Solving polynomial systems using no-root elimination blending schemes

Searching for the roots of (piecewise) polynomial systems of equations is a crucial problem in computer-aided design (CAD), and an efficient solution is in strong demand. Subdivision solvers are frequently used to achieve this goal; however, the subdivision process is expensive, and a vast number of subdivisions is to be expected, especially for higher-dimensional systems. Two blending schemes that efficiently reveal domains that cannot contribute by any root, and therefore significantly reduce the number of subdivisions, are proposed. Using a simple linear blend of functions of the given polynomial system, a function is sought after to be no-root contributing, with all control points of its Bernstein–Bézier representation of the same sign. If such a function exists, the domain is purged away from the subdivision process.

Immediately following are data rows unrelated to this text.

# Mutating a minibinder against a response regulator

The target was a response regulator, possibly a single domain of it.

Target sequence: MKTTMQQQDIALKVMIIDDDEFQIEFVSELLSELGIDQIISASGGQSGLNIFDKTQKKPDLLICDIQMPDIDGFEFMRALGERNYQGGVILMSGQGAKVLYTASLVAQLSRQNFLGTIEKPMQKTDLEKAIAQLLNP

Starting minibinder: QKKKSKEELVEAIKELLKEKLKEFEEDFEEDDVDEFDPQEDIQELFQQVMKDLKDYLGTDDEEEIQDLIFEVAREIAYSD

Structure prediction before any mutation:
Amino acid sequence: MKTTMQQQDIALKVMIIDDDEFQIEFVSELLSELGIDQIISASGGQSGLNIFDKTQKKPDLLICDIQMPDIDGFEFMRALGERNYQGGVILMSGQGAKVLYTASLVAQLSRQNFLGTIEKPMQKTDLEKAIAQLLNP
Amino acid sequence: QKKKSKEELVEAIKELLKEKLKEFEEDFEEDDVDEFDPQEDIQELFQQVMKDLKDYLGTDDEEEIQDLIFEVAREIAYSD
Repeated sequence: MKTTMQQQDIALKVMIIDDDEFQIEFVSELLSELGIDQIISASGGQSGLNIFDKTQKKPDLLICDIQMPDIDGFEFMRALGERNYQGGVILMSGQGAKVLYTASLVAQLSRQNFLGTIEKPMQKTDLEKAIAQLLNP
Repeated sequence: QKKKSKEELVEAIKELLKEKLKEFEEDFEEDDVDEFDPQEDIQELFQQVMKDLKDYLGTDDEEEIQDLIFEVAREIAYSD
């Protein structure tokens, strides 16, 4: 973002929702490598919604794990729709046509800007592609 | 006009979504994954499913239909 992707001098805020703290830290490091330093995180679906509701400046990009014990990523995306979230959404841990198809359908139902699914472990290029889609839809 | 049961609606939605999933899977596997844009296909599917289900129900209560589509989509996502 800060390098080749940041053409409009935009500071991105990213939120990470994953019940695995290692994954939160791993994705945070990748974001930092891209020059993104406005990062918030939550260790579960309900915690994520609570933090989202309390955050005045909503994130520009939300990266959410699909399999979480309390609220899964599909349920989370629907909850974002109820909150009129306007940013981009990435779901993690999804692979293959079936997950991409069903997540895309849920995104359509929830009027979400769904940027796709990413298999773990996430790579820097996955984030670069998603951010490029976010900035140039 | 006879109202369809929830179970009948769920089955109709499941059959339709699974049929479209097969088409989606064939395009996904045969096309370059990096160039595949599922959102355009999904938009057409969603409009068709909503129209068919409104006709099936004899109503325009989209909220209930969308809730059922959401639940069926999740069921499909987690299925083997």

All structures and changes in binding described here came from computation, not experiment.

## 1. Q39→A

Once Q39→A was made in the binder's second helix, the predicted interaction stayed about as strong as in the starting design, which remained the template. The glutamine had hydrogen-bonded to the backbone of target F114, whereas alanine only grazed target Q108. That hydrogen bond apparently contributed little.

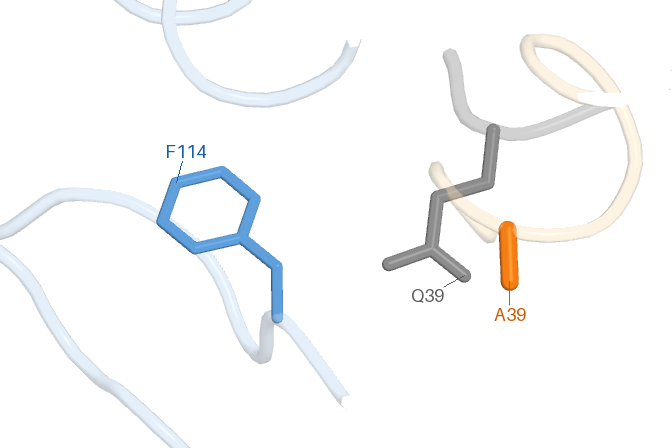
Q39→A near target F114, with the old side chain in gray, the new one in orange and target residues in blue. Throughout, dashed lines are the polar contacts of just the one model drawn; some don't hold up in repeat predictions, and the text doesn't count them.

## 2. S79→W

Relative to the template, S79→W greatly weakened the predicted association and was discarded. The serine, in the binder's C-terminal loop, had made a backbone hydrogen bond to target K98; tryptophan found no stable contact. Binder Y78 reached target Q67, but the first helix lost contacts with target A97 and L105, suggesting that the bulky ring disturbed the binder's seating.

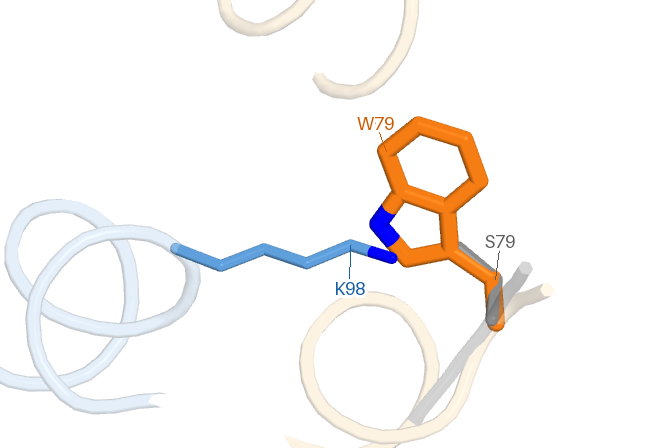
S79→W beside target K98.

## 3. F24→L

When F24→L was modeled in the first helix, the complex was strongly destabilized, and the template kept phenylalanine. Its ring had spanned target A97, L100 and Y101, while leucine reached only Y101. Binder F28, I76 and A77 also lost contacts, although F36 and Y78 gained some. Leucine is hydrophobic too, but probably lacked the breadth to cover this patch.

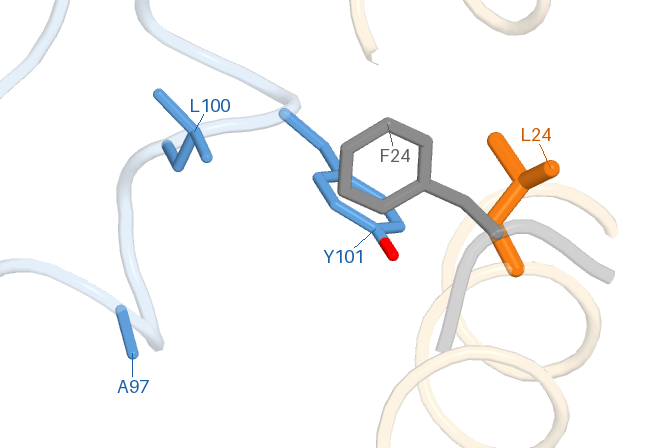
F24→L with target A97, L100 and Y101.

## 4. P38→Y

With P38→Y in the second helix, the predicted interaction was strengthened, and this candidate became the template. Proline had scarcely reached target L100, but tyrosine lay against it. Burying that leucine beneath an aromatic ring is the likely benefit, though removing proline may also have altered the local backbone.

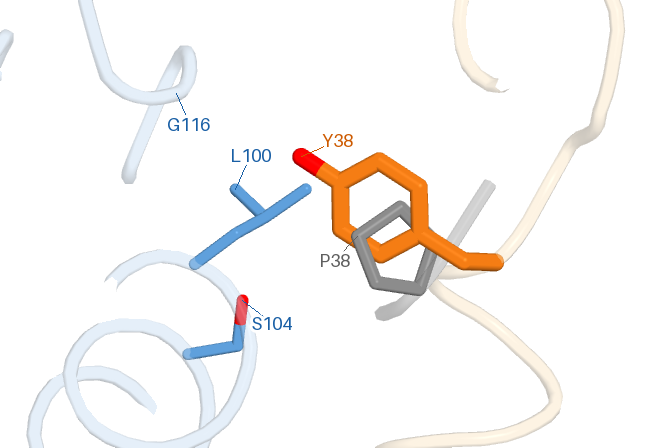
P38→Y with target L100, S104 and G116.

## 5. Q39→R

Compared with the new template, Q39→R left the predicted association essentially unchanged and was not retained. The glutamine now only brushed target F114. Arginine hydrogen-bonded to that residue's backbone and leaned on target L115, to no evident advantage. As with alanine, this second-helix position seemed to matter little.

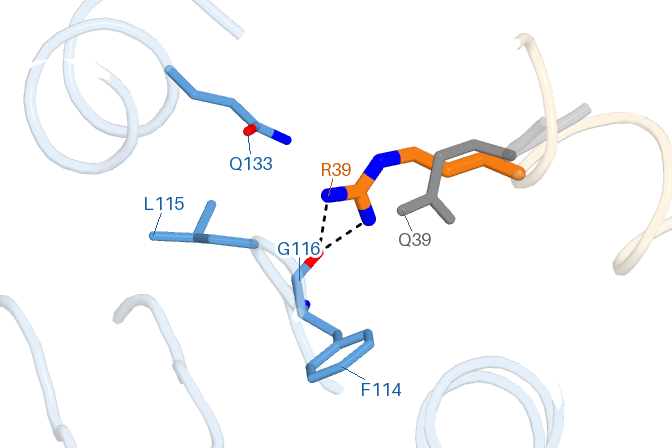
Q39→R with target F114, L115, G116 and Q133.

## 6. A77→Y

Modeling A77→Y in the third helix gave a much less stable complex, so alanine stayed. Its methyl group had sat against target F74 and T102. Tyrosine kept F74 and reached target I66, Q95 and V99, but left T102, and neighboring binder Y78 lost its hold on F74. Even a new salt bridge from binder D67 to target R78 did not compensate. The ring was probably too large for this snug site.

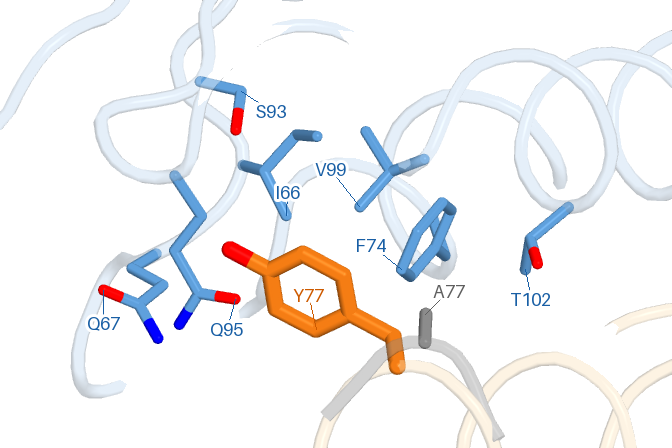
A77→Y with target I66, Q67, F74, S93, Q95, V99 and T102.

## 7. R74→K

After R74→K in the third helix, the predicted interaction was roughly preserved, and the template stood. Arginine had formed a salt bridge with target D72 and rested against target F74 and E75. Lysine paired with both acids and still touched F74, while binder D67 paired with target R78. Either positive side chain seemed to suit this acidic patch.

The applicability is demonstrated on several CAD benchmark problems, namely surface–surface–surface intersection (SSSI) and surface–curve intersection (SCI) problems, computation of the Hausdorff distance of two planar curves, or some kinematic-inspired tasks.

► An improvement of the sign exclusion test is introduced for solving well-constrained piecewise polynomial systems.
► Two linear blending schemes that detect the domains that cannot contribute by any root are introduced.
► The applicability of the method is demonstrated on several benchmark CAD problems.